During my freshman year, I’d have given anything to be thought of as a weirdo or gay. Being deemed a slut meant that you were fair game to every asshole on campus. They could slap your ass or casually grab your boob during the sober, daylight hours. Once the sun went down and the beer came out, the groping was more obvious. Then it was a full body press, trying to corner you in a dark spot and stick their hand up your skirt. If you said no at any time, you were a bitch or cock tease or cunt. And because no one wanted to admit being turned down by the class bicycle, rumors started anew.

I remember one guy whom I’d never met, never talked to, bragging in the library to a few others in his study group about how he had to force me off his dick so he could get another beer, that I was just
so
hungry for him. Another guy regaled the group with how he’d poured beer on his penis and then forced me to suck him off. They all laughed when he described, graphically, how he had held my hair in place and how the gagging noises I made only made him harder.
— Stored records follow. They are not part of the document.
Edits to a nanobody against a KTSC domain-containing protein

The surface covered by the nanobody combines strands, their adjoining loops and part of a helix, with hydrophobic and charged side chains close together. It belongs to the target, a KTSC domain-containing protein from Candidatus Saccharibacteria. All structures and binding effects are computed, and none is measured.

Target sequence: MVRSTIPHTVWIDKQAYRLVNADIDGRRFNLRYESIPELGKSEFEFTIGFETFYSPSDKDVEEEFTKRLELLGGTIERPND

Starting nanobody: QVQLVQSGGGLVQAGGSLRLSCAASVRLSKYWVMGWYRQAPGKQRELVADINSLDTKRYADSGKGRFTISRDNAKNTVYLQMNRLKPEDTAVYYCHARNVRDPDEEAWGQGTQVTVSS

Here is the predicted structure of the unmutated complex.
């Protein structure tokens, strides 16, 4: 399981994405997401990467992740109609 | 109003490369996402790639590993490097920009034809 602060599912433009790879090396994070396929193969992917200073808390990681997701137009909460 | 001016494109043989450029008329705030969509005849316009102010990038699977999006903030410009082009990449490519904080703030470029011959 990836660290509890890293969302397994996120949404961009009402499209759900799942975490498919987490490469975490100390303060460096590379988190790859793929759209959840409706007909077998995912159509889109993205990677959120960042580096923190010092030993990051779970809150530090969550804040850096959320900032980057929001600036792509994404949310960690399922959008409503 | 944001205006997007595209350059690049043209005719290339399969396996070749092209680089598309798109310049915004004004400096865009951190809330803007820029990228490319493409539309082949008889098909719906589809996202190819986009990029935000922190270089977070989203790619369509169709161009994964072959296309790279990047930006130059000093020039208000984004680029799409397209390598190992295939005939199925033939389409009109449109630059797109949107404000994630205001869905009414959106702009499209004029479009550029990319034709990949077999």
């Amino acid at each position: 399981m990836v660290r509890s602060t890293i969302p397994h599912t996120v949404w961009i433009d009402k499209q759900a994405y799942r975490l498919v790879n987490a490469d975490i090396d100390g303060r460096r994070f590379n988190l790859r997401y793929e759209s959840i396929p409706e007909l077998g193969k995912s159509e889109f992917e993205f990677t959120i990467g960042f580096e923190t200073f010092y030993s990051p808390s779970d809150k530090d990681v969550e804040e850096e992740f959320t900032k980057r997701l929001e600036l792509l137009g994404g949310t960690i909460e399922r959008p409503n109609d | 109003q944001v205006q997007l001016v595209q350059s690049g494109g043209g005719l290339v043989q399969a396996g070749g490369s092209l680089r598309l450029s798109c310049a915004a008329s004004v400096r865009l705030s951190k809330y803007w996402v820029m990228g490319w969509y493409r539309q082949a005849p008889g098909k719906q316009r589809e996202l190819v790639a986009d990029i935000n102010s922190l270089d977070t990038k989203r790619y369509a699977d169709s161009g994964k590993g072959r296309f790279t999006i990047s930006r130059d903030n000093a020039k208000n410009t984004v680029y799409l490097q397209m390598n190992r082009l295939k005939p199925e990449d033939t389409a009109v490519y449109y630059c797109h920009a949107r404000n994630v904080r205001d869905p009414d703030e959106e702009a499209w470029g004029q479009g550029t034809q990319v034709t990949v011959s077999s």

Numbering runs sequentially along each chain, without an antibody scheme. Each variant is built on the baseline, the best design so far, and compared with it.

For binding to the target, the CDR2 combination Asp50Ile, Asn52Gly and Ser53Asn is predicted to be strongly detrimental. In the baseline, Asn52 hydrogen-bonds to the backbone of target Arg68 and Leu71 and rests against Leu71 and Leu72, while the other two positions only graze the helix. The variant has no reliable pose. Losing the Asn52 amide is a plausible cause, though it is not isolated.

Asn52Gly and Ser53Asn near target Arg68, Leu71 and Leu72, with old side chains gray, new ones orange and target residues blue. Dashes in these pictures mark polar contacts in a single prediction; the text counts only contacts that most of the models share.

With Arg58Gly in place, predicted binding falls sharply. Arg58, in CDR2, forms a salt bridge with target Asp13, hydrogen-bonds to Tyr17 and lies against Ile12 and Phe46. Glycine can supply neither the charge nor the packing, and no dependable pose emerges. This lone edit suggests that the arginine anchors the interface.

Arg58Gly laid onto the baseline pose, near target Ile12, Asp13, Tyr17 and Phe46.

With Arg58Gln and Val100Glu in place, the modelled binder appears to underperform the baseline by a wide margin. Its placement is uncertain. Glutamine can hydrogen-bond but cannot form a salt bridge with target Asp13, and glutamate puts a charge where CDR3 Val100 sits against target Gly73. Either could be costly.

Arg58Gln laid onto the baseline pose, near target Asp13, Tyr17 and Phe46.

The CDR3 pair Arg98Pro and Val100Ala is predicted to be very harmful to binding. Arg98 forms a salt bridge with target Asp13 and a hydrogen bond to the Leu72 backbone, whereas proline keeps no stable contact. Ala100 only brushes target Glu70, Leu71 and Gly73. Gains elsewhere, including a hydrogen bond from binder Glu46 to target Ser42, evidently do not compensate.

None of it had ever happened, but it didn’t stop me from feeling violated, used, and dirty. It wasn’t one thing that drove me off campus, but a hundred wounds both large and small. I felt that if I spent one minute more than necessary there, I would be nothing more than a dried honeycomb, all the life sucked out of me, exposed and used.

As Ellie and I walked down the sidewalk, no one stared at me. The cement at our feet didn’t crack in half. We were just two students in a big crowd, some moving toward the commons and some away. I felt anonymous for a moment, and I almost stumbled when relief poured through me.